▸ EXERCISE OBJECTIVE: Your answer must be one number: the count of lines below that include "shifts".

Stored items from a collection
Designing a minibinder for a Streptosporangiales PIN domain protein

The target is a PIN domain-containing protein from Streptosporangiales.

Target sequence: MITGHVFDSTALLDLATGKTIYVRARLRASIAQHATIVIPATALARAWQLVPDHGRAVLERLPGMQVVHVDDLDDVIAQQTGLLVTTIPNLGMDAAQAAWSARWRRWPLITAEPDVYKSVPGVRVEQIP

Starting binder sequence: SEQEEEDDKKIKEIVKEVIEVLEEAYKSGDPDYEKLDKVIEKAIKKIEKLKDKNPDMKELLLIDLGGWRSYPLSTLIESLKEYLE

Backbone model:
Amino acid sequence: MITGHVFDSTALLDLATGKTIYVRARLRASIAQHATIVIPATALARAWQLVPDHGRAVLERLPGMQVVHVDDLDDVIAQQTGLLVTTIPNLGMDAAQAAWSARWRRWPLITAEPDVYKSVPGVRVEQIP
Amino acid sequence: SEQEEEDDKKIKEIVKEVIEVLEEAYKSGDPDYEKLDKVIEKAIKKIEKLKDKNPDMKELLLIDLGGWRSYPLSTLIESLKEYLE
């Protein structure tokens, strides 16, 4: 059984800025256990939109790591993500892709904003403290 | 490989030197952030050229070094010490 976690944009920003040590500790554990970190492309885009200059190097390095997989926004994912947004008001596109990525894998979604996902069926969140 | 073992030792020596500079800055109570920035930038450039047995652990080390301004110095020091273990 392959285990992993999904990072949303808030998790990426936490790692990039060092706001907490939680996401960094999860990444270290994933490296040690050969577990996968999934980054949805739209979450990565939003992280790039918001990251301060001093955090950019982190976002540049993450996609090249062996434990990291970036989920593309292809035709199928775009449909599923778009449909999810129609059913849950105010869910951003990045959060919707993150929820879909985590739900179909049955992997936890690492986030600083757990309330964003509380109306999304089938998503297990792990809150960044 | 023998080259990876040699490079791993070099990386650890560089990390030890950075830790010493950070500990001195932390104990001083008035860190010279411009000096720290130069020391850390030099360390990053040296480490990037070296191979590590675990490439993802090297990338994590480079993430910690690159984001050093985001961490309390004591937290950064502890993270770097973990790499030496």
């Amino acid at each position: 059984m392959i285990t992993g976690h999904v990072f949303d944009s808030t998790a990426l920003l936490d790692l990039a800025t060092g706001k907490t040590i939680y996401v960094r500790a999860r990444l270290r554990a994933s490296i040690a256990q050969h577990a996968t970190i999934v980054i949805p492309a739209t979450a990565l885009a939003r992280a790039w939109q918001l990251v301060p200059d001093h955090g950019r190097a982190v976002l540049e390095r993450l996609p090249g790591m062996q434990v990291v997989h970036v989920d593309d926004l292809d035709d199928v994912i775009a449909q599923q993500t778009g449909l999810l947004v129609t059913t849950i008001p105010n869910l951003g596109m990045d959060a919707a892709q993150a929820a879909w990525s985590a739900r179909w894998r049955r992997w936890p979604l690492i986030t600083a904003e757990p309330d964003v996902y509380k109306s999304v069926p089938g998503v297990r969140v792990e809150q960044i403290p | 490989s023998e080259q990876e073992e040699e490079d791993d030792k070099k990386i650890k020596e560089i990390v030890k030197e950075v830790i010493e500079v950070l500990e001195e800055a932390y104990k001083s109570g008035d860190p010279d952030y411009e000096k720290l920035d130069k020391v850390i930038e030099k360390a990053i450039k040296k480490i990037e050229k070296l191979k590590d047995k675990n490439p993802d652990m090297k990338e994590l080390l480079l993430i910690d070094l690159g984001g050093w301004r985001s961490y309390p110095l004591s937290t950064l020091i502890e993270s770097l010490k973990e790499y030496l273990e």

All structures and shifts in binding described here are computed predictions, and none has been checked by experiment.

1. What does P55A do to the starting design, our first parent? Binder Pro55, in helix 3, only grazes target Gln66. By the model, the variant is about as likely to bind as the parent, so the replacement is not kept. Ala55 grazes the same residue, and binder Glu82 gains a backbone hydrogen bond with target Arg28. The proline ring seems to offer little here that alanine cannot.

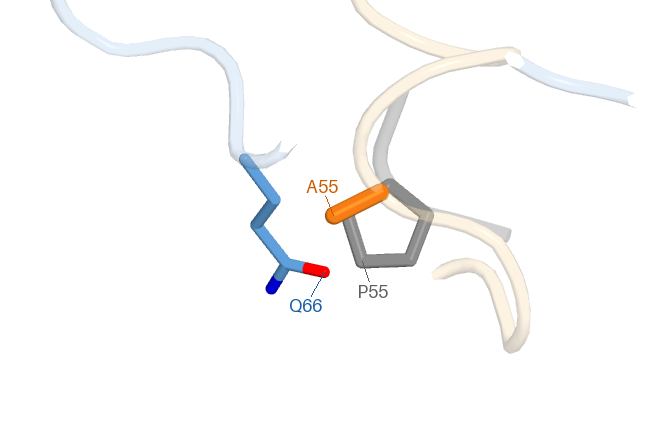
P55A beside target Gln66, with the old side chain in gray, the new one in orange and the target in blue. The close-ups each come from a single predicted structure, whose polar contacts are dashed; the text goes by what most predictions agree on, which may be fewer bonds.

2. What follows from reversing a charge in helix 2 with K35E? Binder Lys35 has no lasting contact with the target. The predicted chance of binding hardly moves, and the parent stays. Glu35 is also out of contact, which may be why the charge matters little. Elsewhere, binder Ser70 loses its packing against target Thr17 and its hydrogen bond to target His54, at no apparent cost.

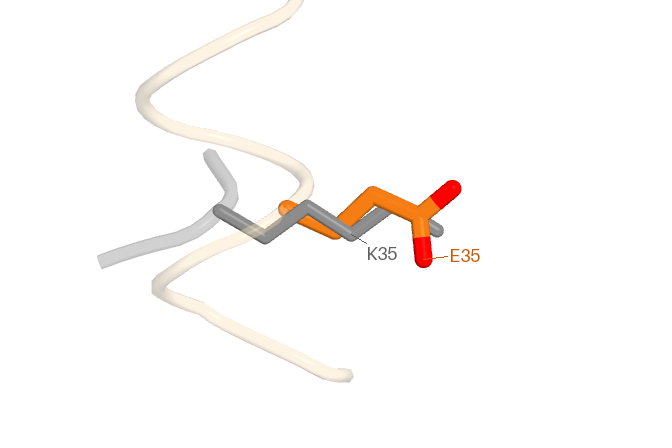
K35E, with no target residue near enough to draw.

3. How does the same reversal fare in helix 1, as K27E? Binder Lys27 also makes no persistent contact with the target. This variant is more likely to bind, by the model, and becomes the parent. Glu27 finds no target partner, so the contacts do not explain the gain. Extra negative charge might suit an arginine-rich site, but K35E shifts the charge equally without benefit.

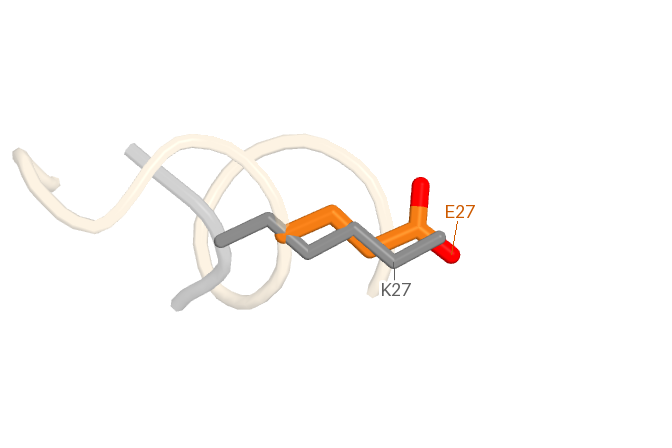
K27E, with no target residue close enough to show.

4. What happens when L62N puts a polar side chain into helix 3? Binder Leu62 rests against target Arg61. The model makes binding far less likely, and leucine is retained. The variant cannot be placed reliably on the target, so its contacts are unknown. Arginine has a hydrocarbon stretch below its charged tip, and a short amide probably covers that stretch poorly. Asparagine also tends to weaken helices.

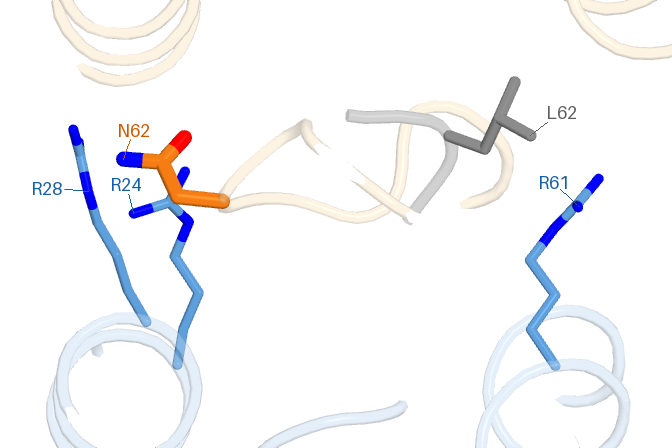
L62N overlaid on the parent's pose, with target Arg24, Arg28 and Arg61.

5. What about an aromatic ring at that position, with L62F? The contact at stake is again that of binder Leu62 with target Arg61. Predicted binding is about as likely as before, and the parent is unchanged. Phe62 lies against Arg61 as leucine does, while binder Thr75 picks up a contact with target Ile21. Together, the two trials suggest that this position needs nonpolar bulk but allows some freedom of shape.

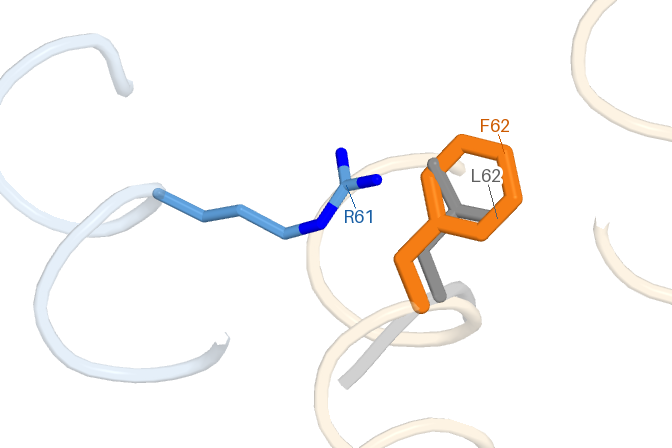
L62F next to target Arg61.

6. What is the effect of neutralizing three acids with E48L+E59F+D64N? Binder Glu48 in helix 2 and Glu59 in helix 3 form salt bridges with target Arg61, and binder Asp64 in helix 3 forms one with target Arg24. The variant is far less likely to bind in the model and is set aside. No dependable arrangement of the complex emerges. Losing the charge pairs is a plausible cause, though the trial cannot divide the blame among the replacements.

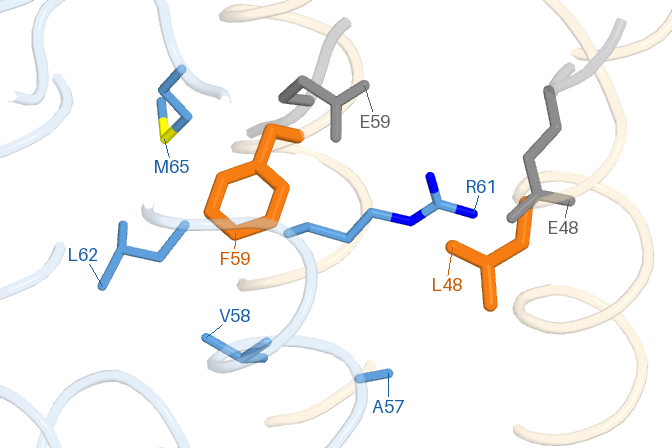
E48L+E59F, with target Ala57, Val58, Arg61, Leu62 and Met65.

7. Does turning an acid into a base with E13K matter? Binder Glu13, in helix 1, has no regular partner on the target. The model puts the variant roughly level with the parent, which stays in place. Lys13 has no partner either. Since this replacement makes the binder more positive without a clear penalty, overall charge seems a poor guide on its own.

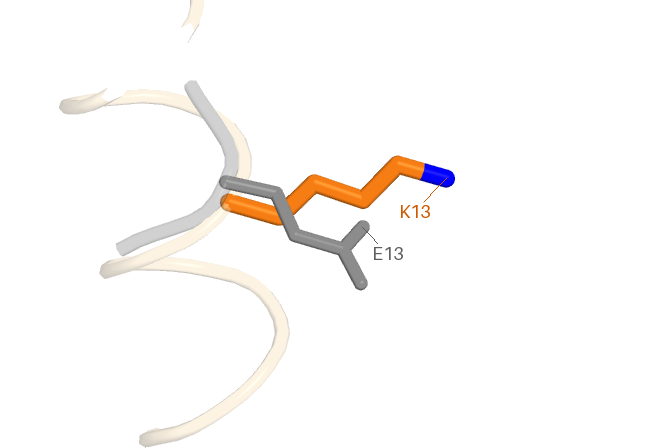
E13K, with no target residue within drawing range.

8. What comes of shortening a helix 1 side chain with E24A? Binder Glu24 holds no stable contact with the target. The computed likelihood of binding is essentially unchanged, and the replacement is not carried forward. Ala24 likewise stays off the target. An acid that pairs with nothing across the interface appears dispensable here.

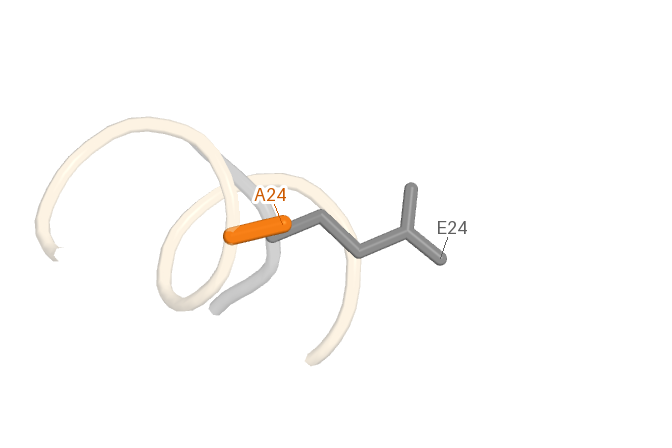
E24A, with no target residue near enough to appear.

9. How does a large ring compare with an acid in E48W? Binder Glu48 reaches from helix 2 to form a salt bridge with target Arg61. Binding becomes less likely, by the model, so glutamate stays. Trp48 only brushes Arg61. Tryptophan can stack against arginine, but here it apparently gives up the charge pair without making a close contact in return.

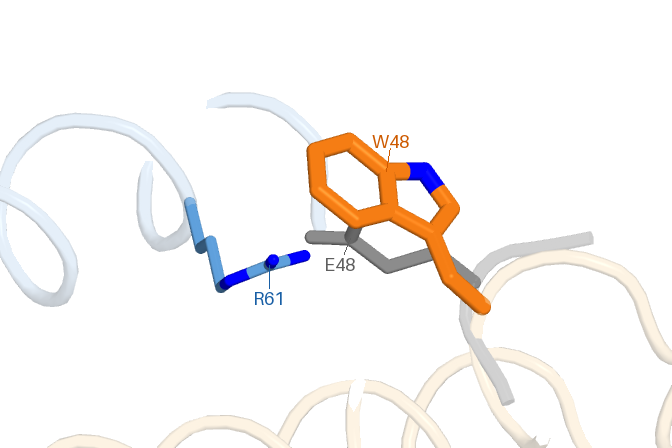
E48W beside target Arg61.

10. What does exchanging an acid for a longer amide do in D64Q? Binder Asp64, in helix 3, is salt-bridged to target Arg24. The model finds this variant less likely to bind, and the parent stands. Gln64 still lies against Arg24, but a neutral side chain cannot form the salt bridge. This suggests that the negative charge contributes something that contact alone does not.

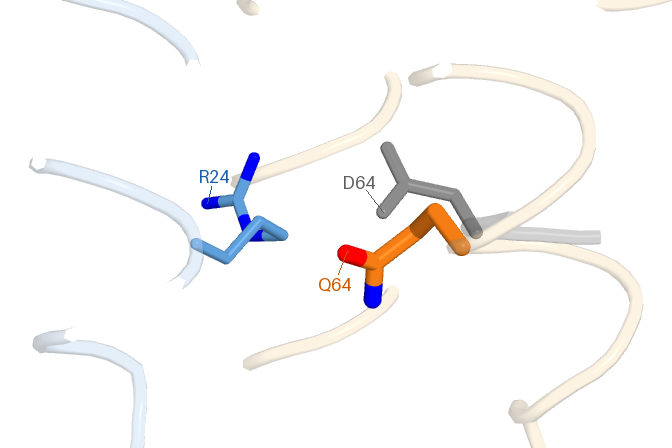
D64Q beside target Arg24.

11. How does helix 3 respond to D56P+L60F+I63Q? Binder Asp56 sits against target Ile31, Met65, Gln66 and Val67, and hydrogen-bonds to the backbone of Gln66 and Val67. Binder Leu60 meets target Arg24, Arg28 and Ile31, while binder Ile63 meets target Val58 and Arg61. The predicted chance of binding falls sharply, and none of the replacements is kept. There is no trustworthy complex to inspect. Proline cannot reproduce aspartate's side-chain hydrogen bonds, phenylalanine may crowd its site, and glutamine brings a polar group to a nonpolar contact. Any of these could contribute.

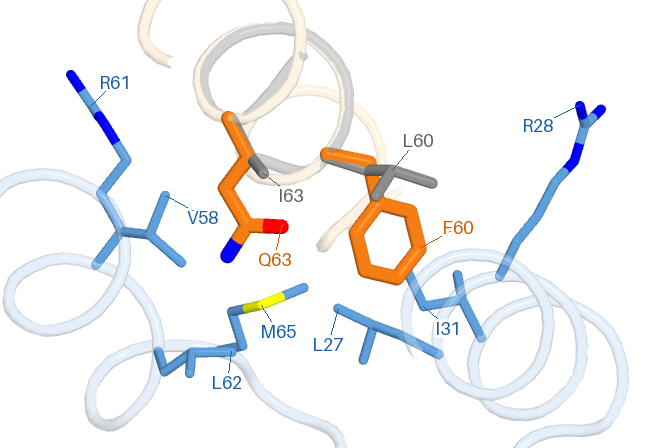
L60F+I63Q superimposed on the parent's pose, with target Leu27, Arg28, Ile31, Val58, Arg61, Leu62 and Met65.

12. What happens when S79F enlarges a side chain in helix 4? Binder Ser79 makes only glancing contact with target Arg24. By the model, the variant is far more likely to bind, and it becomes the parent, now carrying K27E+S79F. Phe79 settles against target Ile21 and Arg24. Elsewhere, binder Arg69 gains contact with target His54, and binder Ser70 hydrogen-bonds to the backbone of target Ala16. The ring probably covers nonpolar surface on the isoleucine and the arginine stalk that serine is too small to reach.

▸ TASK OUTPUT: 2